Realizing that he probably wouldn’t find a woman in his present circles, Phil figured he ought to spread his net wider and went through his address book. He ended up getting back in touch with Maren Hackett, the friend from his Point Reyes days who had introduced him to the writings of Saint Paul and to the Episcopal Church. Maren had been married to an alcoholic whose daughters from a previous marriage had remained with her after she and their father broke up. The older one, Nancy, had just returned from France, where she had studied psychology and been hospitalized with a nervous breakdown. Nineteen, sweet, shy, with an almost inaudible voice, Nancy had a slender, graceful body and a face she kept hidden behind a curtain of long, straight hair. When no one was watching her, she would take a photo of herself out of her jeans pocket and stare at it, as if to reassure herself that she really and truly existed.

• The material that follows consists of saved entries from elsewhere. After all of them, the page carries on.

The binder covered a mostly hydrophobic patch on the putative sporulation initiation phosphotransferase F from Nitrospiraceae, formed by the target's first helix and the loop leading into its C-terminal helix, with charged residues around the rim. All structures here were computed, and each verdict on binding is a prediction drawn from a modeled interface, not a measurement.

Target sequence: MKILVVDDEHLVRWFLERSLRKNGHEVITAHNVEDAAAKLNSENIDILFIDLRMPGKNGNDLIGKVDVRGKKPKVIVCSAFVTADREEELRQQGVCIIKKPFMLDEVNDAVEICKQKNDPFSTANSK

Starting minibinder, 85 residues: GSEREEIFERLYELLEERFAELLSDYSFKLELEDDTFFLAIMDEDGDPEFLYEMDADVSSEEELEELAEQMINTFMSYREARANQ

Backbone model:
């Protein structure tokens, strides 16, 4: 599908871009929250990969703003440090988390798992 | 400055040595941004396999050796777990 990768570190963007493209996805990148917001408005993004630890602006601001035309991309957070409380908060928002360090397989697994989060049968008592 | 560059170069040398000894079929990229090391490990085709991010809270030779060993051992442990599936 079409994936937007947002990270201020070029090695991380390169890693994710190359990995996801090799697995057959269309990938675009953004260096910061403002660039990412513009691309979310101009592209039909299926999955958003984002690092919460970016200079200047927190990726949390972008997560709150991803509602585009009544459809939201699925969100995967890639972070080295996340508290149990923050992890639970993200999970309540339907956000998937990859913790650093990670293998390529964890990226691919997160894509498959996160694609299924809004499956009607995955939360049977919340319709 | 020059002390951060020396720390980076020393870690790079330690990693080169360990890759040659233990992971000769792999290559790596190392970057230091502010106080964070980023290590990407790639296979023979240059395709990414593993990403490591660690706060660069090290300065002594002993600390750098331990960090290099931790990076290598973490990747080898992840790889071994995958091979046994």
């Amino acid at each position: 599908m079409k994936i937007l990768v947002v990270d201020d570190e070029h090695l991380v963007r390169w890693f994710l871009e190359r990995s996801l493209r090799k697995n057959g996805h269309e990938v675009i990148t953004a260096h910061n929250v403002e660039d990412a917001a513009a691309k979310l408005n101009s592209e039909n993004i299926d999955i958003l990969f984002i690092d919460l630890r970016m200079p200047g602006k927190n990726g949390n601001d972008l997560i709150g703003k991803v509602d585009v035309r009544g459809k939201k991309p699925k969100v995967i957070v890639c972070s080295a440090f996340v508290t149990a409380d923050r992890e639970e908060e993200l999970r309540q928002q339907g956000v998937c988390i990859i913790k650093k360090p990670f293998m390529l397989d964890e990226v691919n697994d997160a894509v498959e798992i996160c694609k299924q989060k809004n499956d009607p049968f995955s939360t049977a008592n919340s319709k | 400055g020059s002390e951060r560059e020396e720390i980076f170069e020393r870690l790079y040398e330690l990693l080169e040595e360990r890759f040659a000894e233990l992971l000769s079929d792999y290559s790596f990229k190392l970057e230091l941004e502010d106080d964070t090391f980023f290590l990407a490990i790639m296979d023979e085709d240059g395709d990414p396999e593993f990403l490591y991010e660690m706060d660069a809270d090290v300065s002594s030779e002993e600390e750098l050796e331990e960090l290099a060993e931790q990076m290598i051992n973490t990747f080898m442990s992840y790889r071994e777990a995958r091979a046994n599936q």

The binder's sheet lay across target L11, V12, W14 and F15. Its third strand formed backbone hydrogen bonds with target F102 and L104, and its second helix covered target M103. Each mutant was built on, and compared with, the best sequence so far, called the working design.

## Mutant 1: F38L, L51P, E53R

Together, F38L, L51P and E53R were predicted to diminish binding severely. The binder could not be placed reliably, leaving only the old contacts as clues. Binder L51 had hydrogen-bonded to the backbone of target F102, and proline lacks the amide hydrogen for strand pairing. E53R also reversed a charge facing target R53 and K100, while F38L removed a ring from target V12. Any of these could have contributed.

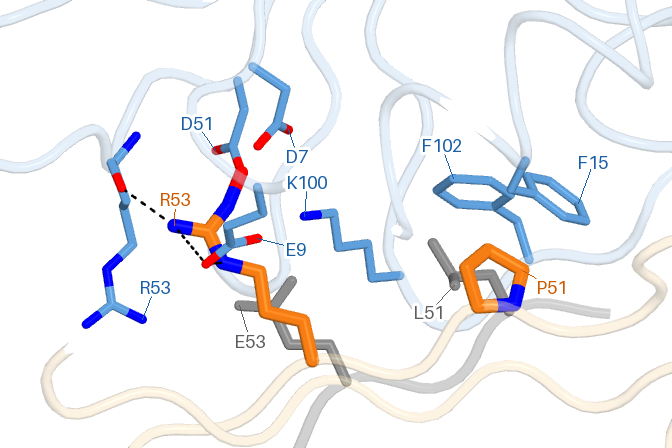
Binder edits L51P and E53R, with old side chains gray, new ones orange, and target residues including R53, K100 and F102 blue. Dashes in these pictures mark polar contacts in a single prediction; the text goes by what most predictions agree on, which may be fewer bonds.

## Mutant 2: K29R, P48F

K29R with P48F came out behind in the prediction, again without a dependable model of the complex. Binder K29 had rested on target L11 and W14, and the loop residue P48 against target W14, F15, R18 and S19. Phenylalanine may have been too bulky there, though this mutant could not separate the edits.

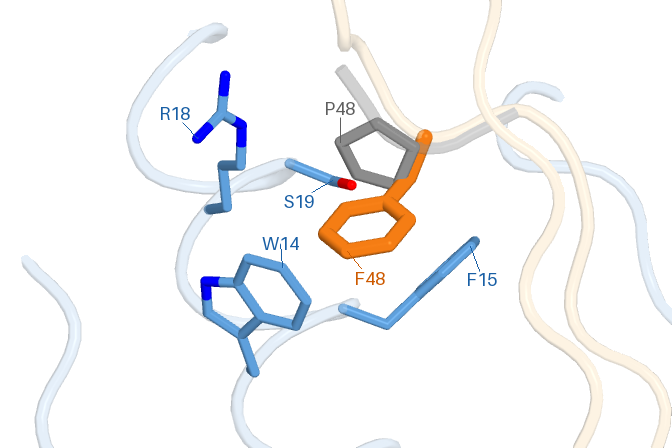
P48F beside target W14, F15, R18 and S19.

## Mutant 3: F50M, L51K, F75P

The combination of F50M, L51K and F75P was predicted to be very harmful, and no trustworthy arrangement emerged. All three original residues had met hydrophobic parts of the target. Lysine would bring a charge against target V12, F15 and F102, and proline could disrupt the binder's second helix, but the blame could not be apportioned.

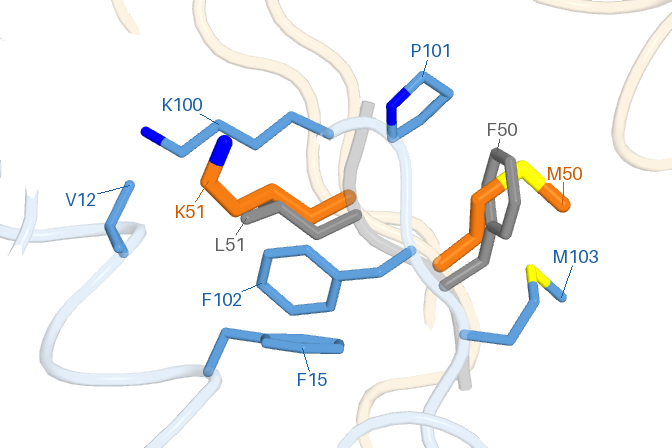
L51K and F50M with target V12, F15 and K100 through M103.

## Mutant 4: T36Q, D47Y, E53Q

Dick often went to see the three Hackett women, without anyone—including himself—really understanding why he went, whether it was for the pretty stepmother or for one of the two girls. Finally he settled his gaze on Nancy and not only told her of the love he had for her but also let her know how disastrous his life would be if she refused him. He would take more and more pills and wouldn’t eat, or sleep, or write; he would probably die. After numerous awkward silences and nervous smiles, Nancy gave in and agreed to be his muse. In the spring of 1965, she moved in with him.